EXERCISE DESCRIPTION
Give back, word for word, the lines in the listing below from the one holding "Mutation p.Gln16Ala near" down to the one holding "## Design 6: p.Glu18Asp + p.Lys48Arg", both ends included.

EXTRACTED RECORDS
:::::
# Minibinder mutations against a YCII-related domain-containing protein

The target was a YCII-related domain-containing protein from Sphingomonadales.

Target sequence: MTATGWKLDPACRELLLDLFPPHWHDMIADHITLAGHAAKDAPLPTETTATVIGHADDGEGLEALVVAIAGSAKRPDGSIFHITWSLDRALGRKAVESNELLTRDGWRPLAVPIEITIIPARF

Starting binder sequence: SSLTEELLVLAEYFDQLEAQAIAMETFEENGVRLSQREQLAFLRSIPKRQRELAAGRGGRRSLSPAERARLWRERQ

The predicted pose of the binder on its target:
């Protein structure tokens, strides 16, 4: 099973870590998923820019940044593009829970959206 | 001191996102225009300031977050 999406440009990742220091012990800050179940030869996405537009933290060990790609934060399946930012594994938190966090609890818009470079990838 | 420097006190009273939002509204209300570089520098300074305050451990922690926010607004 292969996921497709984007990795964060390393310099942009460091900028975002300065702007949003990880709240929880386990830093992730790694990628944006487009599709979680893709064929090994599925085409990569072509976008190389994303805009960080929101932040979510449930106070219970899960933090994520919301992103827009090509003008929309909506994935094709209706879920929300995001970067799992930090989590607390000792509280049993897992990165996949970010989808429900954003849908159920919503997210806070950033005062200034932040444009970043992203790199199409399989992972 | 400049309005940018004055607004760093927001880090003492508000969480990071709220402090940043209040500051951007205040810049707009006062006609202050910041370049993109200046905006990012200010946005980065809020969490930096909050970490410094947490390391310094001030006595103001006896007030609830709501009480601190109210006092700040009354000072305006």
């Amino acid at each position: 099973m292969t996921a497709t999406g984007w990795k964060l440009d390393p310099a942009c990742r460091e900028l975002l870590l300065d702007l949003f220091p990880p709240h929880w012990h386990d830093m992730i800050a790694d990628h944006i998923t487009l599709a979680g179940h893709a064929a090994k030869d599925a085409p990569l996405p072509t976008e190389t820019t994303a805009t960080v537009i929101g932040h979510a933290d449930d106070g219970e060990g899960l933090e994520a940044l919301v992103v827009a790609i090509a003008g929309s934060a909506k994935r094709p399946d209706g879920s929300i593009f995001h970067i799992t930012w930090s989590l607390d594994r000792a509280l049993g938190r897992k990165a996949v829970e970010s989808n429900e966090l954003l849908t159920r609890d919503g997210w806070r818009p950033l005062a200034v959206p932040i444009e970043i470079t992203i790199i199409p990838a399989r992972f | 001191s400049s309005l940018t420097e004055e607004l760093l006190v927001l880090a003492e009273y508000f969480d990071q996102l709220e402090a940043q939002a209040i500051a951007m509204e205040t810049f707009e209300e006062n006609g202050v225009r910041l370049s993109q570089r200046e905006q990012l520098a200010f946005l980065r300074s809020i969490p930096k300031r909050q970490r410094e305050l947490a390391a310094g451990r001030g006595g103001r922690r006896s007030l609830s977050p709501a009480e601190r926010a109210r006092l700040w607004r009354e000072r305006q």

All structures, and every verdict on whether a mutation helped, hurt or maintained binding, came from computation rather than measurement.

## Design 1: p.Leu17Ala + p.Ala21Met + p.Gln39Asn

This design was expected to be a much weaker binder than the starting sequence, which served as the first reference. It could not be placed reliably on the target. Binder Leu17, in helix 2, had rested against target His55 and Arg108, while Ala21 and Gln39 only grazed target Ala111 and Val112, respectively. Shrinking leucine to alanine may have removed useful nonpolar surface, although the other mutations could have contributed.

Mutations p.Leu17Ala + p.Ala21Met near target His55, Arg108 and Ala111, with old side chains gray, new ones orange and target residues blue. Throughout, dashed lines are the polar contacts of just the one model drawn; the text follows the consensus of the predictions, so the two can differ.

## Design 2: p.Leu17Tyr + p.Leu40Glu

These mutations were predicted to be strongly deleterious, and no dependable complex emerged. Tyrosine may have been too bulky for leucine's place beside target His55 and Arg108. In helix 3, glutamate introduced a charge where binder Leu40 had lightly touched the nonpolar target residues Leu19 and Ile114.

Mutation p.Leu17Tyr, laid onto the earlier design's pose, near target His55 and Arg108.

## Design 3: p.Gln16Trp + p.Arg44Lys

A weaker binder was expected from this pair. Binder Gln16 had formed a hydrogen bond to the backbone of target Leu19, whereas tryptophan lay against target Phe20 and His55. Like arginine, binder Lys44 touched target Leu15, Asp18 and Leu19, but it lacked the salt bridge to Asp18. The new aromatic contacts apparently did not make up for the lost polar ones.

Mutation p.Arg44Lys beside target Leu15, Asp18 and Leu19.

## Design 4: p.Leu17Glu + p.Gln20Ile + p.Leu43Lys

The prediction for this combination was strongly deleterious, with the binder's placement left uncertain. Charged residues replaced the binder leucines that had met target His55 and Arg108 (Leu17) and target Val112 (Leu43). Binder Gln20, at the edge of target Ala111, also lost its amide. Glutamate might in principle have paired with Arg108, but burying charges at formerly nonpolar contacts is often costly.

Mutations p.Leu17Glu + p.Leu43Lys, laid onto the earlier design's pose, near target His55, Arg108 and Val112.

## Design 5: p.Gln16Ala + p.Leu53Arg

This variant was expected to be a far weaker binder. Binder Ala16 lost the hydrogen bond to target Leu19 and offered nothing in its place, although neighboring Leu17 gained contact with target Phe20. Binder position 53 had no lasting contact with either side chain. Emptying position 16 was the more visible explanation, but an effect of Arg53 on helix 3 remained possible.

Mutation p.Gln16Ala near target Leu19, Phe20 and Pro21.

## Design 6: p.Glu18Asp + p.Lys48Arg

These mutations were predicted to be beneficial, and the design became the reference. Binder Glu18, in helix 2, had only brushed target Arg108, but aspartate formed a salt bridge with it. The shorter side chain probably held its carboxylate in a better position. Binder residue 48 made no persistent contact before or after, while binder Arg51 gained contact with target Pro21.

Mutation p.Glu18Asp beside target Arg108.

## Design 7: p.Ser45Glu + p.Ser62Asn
:::::
RESULT FOR THIS TASK
Mutation p.Gln16Ala near target Leu19, Phe20 and Pro21.

## Design 6: p.Glu18Asp + p.Lys48Arg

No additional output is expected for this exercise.